▶ _WORK TO COMPLETE_
In the records below, find each line holding the word "flagellar" and copy it.

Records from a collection
■ ■ ■ ■ ■ ■ ■

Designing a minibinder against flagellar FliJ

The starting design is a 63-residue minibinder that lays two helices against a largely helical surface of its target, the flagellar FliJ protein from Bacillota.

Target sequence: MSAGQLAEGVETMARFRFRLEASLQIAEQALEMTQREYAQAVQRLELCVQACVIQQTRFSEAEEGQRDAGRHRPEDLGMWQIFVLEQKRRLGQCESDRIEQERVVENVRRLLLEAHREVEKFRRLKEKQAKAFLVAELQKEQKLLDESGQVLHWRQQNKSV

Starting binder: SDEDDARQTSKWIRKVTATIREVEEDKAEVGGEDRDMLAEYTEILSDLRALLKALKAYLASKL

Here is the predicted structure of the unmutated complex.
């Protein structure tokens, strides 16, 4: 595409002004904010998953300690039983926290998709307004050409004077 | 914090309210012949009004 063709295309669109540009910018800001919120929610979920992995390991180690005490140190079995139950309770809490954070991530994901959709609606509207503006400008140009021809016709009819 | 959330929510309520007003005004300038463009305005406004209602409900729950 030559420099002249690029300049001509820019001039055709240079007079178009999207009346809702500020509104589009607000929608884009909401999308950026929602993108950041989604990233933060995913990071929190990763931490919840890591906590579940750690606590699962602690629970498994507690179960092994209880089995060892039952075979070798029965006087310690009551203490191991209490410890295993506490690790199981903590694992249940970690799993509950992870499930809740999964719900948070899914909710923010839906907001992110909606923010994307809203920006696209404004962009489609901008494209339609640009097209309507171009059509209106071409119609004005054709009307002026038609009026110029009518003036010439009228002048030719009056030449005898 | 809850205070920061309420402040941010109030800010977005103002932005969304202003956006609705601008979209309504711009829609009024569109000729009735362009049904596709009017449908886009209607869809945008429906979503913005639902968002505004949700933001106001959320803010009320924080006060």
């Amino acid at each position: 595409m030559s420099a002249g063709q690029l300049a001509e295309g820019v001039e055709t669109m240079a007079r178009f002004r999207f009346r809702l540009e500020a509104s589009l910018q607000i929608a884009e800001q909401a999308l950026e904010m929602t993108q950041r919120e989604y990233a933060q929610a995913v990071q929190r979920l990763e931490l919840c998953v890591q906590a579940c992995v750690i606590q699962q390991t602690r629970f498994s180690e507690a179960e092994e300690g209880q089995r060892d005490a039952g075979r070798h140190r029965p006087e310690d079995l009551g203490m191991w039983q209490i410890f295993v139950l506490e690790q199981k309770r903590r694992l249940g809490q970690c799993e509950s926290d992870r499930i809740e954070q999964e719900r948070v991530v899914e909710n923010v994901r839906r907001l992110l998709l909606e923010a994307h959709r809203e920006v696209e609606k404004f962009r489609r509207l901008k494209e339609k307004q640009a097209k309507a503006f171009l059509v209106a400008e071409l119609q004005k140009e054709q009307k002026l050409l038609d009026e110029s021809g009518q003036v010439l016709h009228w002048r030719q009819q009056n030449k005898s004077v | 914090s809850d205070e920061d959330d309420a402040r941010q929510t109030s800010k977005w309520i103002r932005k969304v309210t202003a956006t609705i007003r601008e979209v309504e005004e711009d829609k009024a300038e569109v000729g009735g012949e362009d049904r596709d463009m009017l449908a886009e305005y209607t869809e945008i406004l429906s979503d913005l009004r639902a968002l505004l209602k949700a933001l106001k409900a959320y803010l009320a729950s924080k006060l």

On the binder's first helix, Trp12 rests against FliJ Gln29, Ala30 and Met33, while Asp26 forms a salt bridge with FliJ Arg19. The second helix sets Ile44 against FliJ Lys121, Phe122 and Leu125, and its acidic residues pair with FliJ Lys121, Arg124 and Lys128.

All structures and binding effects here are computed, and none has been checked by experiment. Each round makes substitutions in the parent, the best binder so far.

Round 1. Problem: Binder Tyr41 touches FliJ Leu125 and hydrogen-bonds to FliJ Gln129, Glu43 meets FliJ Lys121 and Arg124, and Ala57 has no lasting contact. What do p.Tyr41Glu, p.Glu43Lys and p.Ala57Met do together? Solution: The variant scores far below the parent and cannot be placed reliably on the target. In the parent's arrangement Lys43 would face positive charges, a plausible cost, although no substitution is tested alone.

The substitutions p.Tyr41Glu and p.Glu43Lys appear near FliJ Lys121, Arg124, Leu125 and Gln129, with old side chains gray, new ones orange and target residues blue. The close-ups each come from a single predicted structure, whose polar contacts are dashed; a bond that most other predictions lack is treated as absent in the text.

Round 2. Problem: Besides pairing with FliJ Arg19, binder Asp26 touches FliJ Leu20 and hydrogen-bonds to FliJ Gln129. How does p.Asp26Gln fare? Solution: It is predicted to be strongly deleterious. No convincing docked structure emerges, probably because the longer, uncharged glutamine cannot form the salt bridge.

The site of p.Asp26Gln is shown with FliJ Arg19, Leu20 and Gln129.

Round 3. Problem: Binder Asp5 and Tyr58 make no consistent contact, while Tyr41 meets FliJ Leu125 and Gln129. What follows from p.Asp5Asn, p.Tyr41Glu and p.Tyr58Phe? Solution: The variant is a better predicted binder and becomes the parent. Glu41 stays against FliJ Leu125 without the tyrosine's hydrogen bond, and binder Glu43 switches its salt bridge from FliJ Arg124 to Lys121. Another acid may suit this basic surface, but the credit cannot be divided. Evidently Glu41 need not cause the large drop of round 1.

■ ■ ■ ■ ■ ■ ■

▶ _ANSWER AREA_
Designing a minibinder against flagellar FliJ
The starting design is a 63-residue minibinder that lays two helices against a largely helical surface of its target, the flagellar FliJ protein from Bacillota.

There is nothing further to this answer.